Abstract:
Automating user experience via natural language utterances, such as question answering, while offering realistic user interfaces is a nontrivial and open problem. Traditionally, the problem is classified into two sub-problems based on the nature of the data source, each with a unique challenge – structured data, where the input is high dimensional (ex. SQL queries), and unstructured data, where the input is noisy (ex. wikipedia texts). In both cases, previous work focused on designing fully automated machine learning systems in closed loops with humans are out of the loop and the data is already accessible. These approaches fail when the underlying data source is not available or becomes highly dynamic (ex. web pages).

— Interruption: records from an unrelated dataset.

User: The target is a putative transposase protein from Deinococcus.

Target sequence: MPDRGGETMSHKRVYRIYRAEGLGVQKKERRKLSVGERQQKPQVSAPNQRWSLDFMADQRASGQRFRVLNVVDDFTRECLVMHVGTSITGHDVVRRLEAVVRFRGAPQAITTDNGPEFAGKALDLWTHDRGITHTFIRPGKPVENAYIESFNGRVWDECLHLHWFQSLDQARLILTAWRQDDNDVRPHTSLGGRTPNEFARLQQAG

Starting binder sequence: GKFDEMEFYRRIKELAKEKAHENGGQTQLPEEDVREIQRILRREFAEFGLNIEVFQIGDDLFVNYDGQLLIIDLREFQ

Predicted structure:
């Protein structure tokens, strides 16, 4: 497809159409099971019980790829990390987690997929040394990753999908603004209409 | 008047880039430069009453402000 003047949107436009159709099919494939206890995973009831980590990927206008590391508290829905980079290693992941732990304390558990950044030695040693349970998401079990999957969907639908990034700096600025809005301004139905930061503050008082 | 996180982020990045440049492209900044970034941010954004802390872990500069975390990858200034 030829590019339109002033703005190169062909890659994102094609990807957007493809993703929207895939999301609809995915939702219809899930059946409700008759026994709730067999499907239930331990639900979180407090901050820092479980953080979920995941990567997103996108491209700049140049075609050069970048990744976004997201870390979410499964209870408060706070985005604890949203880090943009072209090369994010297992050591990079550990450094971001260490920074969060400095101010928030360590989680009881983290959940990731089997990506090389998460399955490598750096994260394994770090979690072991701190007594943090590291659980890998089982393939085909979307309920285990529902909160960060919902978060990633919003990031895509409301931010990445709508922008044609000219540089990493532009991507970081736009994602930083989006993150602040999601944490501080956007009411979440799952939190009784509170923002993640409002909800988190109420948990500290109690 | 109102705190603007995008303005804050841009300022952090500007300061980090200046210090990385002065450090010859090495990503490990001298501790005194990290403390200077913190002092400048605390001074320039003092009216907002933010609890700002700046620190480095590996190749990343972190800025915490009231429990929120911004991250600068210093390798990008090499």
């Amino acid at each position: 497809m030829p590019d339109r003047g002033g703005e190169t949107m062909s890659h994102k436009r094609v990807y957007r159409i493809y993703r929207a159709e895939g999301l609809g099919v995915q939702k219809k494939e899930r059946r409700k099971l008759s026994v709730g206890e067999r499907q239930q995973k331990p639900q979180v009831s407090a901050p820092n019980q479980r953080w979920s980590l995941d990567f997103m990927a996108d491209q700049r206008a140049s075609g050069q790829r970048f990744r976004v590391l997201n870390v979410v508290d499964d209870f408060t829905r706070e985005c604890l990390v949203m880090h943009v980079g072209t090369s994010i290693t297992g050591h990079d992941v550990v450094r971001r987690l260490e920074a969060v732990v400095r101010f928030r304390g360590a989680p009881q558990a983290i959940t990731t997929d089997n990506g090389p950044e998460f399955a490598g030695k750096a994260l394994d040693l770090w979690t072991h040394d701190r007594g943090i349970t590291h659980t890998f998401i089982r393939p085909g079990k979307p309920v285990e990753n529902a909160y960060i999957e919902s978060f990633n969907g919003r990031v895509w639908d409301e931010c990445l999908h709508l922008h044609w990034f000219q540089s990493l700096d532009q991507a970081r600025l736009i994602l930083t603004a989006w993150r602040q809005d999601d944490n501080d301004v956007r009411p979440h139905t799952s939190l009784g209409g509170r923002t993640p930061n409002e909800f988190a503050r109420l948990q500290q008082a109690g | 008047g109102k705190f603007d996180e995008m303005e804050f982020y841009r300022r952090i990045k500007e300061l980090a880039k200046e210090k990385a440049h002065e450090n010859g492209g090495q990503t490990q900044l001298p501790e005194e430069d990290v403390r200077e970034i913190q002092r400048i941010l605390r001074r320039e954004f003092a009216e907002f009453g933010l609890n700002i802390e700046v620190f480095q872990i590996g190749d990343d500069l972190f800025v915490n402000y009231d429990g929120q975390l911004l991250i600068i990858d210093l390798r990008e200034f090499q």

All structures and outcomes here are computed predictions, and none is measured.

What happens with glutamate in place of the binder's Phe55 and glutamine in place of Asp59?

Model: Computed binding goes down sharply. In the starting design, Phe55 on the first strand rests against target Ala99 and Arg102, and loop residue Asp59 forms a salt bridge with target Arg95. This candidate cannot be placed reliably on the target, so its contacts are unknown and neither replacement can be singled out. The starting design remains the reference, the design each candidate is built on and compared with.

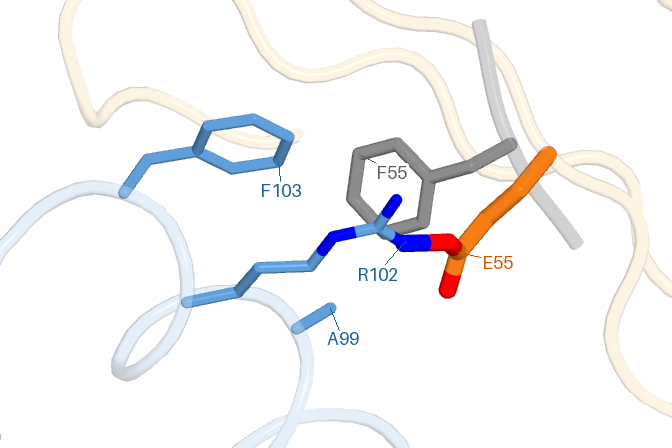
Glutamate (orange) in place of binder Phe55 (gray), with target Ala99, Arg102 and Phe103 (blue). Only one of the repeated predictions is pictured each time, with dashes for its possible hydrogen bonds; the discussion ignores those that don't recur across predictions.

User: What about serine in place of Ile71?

In the first part of my defense, I will introduce how we can build natural language interfaces on traditional structured data sources, such as relational databases and wikipedia documents. I will present our deep learning models that can leverage large sources of labeled and unlabeled data to generalize to unseen scenarios. When the underlying database or API is not accessible, as in surfing web pages, we need new approaches that can learn from more abstract interfaces. In the second part, I will focus on our more recent work of using web interfaces to accomplish certain tasks, such as movie ticket booking, without accessing the underlying API or data. I will discuss how we train deep reinforcement learning policies that can navigate web pages while conversing with users to collect more information over multiple turns.